A World War II-era bomber plane crashed in a fireball as it tried to land Wednesday at New England’s second-busiest airport, injuring at least five people aboard, officials said.
Thick, black smoke rose from the airport as emergency crews responded to the crash of the B-17 bomber at Bradley International Airport in Windsor Locks, Connecticut, just north of Hartford. It wasn’t clear how many people were on board.
Five people on board were taken to Hartford Hospital, said hospital spokesman Shawn Mawhiney; he had earlier said six were taken to the hospital. He did not yet have information on their condition.
The B-17 had been trying to land when it crashed around 10 a.m., the Federal Aviation Administration said on Twitter. It was civilian-registered and not flown by the military, the FAA said.
The New England Air Museum is near the airport. The plane was associated with the Collings Foundation, an educational group that brought its “Wings of Freedom” vintage aircraft display to Bradley International this week, airport officials said.
Brian Hamer, of Norton, Massachusetts, said he was less than a mile away when he saw a B-17, “which you don’t normally see,” fly directly overhead, apparently trying to gain altitude but not succeeding.
One of the engines began to sputter, and smoke came out the back, Hamer said.
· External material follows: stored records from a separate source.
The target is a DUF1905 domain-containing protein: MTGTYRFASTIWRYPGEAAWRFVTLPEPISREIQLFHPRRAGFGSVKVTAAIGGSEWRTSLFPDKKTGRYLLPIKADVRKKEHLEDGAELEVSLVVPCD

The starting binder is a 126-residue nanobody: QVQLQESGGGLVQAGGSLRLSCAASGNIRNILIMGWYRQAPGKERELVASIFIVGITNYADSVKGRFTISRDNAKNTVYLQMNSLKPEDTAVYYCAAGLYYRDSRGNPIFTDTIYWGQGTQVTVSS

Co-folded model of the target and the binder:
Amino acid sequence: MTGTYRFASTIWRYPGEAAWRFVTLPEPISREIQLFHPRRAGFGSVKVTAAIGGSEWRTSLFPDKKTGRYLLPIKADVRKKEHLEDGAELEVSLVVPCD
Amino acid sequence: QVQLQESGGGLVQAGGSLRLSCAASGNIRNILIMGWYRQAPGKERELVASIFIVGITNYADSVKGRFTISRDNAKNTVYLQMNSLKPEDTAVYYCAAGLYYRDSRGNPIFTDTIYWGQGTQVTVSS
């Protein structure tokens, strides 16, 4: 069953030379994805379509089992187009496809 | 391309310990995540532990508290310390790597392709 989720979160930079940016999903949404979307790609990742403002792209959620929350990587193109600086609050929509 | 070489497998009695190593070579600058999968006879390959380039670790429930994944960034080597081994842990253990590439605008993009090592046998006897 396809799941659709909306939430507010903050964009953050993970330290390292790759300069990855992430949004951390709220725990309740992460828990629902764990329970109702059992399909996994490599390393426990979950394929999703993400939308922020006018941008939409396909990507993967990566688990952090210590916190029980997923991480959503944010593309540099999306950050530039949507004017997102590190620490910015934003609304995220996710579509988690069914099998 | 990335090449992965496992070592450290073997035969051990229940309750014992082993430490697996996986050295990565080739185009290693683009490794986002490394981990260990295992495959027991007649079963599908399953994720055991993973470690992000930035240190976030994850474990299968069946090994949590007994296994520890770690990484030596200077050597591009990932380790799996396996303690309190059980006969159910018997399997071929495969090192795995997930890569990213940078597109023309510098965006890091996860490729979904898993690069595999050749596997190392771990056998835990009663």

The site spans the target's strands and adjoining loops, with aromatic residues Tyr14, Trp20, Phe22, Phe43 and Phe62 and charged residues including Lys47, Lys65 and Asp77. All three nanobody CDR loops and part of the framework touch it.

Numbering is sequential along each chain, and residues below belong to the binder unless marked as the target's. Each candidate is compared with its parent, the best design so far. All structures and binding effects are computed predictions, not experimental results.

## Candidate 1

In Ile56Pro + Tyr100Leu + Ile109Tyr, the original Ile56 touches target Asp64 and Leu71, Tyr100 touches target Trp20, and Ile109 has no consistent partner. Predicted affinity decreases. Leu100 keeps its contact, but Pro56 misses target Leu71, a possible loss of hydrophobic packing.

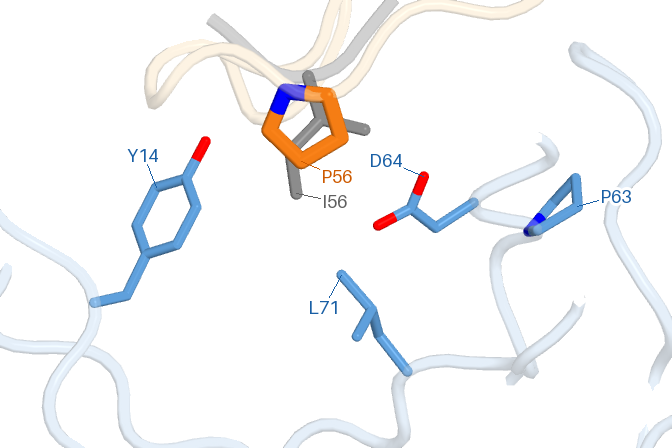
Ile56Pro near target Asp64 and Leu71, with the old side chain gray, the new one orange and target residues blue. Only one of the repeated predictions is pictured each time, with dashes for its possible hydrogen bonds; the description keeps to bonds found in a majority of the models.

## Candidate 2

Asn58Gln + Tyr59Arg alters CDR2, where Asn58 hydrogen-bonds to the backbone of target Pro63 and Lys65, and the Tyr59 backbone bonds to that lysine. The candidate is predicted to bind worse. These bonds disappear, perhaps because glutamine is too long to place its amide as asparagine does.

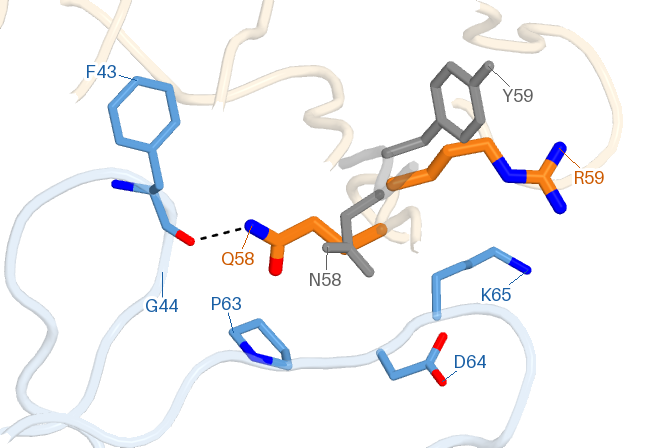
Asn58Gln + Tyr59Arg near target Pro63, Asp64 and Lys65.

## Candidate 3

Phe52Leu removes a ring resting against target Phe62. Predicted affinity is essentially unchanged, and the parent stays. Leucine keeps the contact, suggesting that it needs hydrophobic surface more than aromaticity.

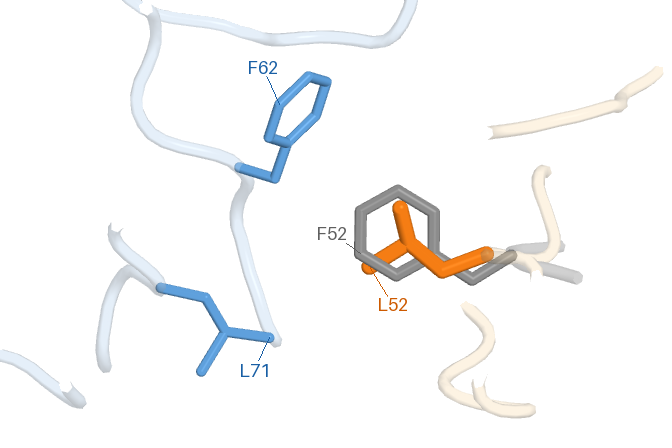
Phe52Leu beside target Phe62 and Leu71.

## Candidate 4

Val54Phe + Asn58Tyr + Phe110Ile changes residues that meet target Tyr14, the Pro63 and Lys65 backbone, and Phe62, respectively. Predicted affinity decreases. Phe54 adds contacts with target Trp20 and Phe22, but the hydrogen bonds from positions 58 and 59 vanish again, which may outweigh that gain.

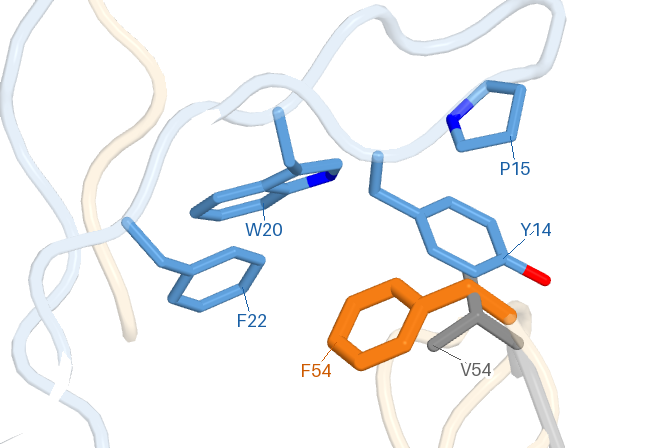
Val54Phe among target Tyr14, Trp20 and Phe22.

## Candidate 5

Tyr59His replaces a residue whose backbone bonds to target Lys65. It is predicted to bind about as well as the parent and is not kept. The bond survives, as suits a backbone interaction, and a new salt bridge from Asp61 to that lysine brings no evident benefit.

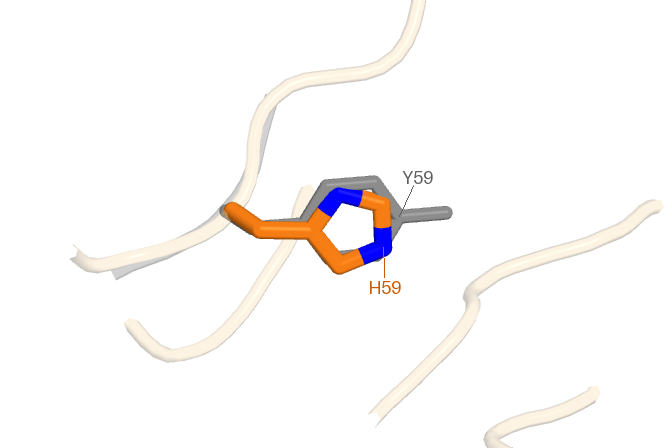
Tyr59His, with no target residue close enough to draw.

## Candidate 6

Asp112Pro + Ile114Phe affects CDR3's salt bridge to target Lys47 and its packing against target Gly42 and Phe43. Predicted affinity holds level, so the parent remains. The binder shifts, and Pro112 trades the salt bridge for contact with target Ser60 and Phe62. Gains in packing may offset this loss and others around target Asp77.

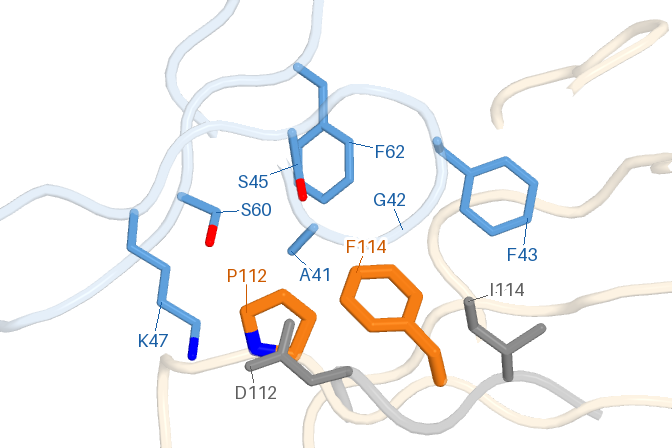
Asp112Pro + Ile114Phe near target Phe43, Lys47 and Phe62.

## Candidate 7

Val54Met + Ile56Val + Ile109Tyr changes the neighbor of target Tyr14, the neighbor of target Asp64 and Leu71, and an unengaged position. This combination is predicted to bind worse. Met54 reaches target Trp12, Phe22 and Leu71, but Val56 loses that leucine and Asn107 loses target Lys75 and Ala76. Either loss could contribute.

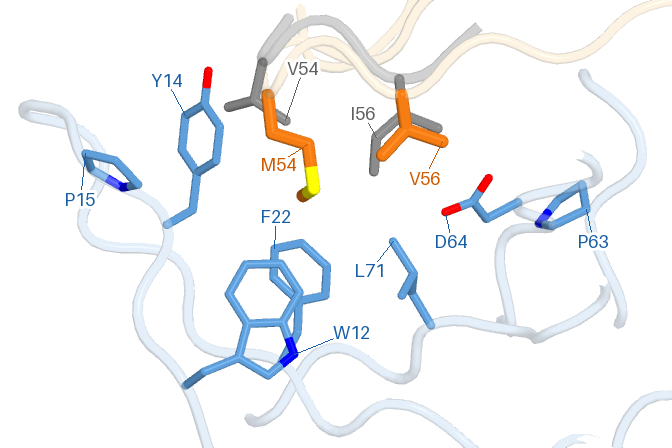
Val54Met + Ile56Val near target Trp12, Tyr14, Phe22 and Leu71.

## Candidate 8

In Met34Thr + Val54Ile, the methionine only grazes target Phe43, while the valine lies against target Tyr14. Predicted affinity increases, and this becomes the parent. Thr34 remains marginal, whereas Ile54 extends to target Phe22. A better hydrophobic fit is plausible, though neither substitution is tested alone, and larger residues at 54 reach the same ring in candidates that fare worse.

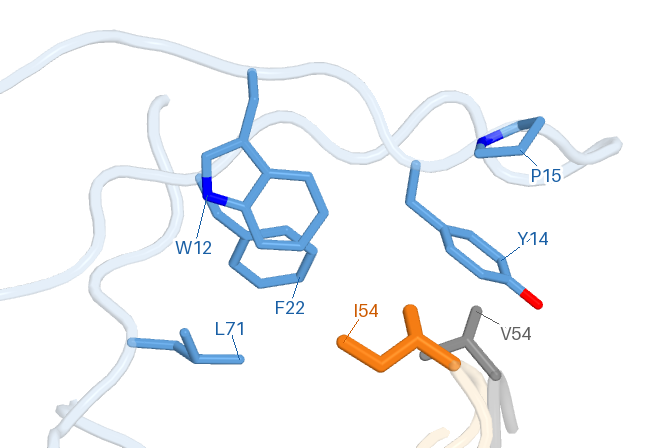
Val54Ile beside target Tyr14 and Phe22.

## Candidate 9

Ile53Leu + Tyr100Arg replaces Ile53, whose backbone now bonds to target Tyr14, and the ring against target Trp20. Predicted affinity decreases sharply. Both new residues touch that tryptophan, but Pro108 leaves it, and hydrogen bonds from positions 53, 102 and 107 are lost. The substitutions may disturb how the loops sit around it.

The plane made a wide turn and headed back toward the airport, he said.
“Then we heard all the rumbling and the thunder, and all the smoke comes up and we kind of figured it wasn’t good,” Hamer said.
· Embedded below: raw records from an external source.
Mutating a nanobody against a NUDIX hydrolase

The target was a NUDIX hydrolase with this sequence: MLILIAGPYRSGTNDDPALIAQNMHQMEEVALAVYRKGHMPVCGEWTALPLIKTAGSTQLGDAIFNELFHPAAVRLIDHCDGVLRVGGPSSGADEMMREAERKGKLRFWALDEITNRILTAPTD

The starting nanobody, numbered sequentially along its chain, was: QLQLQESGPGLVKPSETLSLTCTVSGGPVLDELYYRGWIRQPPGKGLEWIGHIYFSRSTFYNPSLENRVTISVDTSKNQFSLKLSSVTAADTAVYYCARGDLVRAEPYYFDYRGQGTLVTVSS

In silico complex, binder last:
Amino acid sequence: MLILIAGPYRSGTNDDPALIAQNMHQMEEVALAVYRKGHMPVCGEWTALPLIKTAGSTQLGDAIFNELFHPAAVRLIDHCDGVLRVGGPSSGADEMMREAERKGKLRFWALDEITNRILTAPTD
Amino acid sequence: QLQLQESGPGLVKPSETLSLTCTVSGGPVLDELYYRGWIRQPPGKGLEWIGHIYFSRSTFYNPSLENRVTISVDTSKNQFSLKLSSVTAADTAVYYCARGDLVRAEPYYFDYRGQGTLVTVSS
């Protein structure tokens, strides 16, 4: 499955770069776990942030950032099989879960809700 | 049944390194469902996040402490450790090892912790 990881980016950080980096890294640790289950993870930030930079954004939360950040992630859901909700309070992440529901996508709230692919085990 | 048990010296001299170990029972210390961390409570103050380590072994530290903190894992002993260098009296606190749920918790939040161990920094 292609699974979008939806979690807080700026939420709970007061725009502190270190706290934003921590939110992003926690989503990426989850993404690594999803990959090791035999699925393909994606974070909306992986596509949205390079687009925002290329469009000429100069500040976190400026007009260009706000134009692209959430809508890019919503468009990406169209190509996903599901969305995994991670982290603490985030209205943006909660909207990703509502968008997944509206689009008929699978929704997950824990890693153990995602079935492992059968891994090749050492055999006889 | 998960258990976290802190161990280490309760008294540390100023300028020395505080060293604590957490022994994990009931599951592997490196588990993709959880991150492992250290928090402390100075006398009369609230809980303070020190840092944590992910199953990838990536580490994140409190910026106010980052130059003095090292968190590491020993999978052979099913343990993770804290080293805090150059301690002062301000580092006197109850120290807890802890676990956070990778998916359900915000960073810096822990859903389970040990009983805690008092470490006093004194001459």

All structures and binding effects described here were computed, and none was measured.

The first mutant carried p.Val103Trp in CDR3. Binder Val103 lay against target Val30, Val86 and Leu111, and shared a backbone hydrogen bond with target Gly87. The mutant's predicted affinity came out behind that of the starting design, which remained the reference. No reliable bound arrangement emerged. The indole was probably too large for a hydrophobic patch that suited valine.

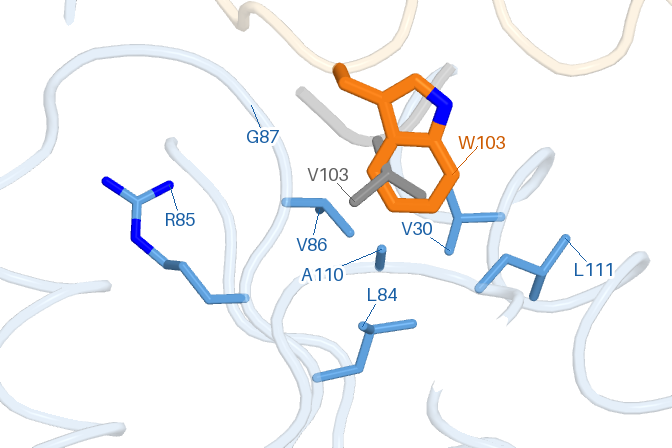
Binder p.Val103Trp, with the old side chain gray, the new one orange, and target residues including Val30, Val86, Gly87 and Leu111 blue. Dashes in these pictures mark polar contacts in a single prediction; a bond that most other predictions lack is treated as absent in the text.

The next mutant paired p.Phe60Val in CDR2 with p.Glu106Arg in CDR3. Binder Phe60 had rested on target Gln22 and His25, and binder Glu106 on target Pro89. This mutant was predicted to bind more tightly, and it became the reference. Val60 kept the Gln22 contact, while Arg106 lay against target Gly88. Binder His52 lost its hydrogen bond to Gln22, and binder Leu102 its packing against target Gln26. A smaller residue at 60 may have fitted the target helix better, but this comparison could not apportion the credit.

“This is kind of shocking; it’s a loss to lose a B-17,” he said. “I mean, there aren’t very many of those left.”
Antonio Arreguin said he had parked at a construction site near the airport for breakfast when he heard an explosion. He said he did not see the plane but could feel the heat from the fire, which was about 250 yards away.
“In front of me, I see this big ball of orange fire, and I knew something happened,” he said. “The ball of fire was very big.”
A smaller explosion followed about a minute after the first blast, he said. He saw emergency crews scrambling within seconds.
The fire and smoke were out within about an hour. Flights in and out of Bradley International were suspended after the crash, and the airport was closed.
The Collings Foundation did not provide details on the crash.
"Our thoughts and prayers are with those who were on that flight and we will be forever grateful to the heroic efforts of the first responders at Bradley,” it said in a written statement. “The Collings Foundation flight team is fully cooperating with officials to determine the cause of the crash of the B-17 Flying Fortress and will comment further when details become known."
Collins reported from Hartford.
This story has been updated to show that Hartford Hospital has corrected the number of people taken there to five, not six.